We off the grid, grid, grid
– Izgara, ızgara, ızgara yaptık
This for my kid, kid, kid
– Bu çocuğum, çocuğum, çocuğum için.
For when my kid kid kids have kids
– Çocuğumun çocukları olduğunda
Everything we did for the crib
– Beşik için yaptığımız her şey
Pray for what folks them did
– Yaptıkları için dua edin.
Only thing we pray God forgive-give-give
– Tanrı’ya dua ettiğimiz tek şey bağışla-ver-ver
May God forbid-bid-bid
– Tanrı korusun-teklif-Teklif
He hit one of the kids, kids, kids
– Çocuklardan birine vurdu, çocuklar, çocuklar
Took off his list, list, list
– Listesini, listesini, listesini çıkardı.

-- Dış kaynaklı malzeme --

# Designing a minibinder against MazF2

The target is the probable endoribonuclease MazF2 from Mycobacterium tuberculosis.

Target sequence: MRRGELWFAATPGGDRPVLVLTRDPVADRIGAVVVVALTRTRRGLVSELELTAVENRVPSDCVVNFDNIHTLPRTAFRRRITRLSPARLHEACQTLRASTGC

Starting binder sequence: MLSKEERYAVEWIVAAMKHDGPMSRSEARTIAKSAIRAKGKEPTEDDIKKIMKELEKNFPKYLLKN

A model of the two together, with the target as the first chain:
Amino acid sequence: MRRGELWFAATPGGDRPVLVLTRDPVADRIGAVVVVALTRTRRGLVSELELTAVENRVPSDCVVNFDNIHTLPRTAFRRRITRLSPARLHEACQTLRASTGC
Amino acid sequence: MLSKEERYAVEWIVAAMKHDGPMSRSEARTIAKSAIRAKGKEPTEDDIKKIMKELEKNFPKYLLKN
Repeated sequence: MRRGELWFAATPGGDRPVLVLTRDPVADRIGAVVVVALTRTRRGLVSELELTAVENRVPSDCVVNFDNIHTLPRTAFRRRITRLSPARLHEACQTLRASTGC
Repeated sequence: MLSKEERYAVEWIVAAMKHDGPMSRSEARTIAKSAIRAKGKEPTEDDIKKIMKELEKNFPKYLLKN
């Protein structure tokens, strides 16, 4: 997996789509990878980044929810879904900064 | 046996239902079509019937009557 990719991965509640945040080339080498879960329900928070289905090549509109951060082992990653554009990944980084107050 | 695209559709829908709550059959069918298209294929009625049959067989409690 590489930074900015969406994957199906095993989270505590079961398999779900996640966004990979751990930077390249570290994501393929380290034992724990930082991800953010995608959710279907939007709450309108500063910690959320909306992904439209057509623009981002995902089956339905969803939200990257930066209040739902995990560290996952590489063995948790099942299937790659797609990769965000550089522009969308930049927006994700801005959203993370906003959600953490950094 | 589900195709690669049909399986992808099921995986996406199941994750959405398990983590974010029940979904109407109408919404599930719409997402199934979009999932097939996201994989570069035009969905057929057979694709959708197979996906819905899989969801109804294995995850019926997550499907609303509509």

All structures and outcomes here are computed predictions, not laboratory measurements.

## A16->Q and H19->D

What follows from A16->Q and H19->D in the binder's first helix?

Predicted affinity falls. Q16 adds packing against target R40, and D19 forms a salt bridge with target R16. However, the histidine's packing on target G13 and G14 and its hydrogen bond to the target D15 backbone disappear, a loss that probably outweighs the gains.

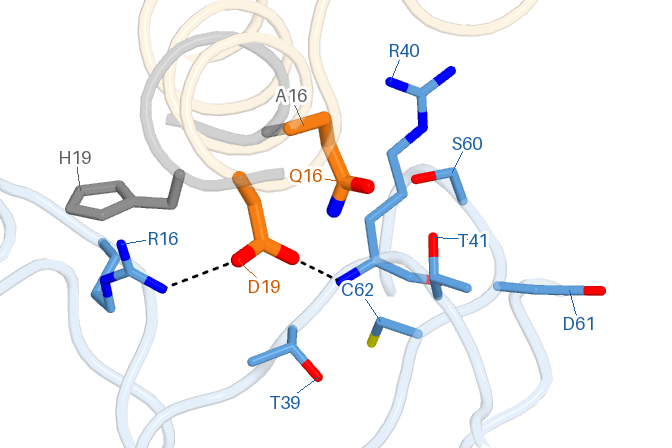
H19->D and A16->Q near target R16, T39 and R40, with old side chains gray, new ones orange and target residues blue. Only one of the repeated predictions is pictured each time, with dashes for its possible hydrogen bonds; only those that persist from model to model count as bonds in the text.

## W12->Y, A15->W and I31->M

Look what they did, did, did
– Ne yaptılar, yaptım, yaptım bak
Pray for the crib, crib, crib
– Beşik, beşik, beşik için dua et
Some say A-a-adam could never be bla-a-ack
– Bazıları A-A-Adam’ın asla bla-a-ack olamayacağını söylüyor.
‘Cause a black man’ll never share his rib, rib, rib, rib, rib, rib
– Çünkü siyah bir adam asla kaburgasını, kaburgasını, kaburgasını, kaburgasını, kaburgasını paylaşmaz.

Kanye West – Off The Grid İngilizce Şarkı Sözleri Türkçe Anlamları
yazarı:
Etiketler:
Bir yanıt yazın
Yorum yapabilmek için oturum açmalısınız.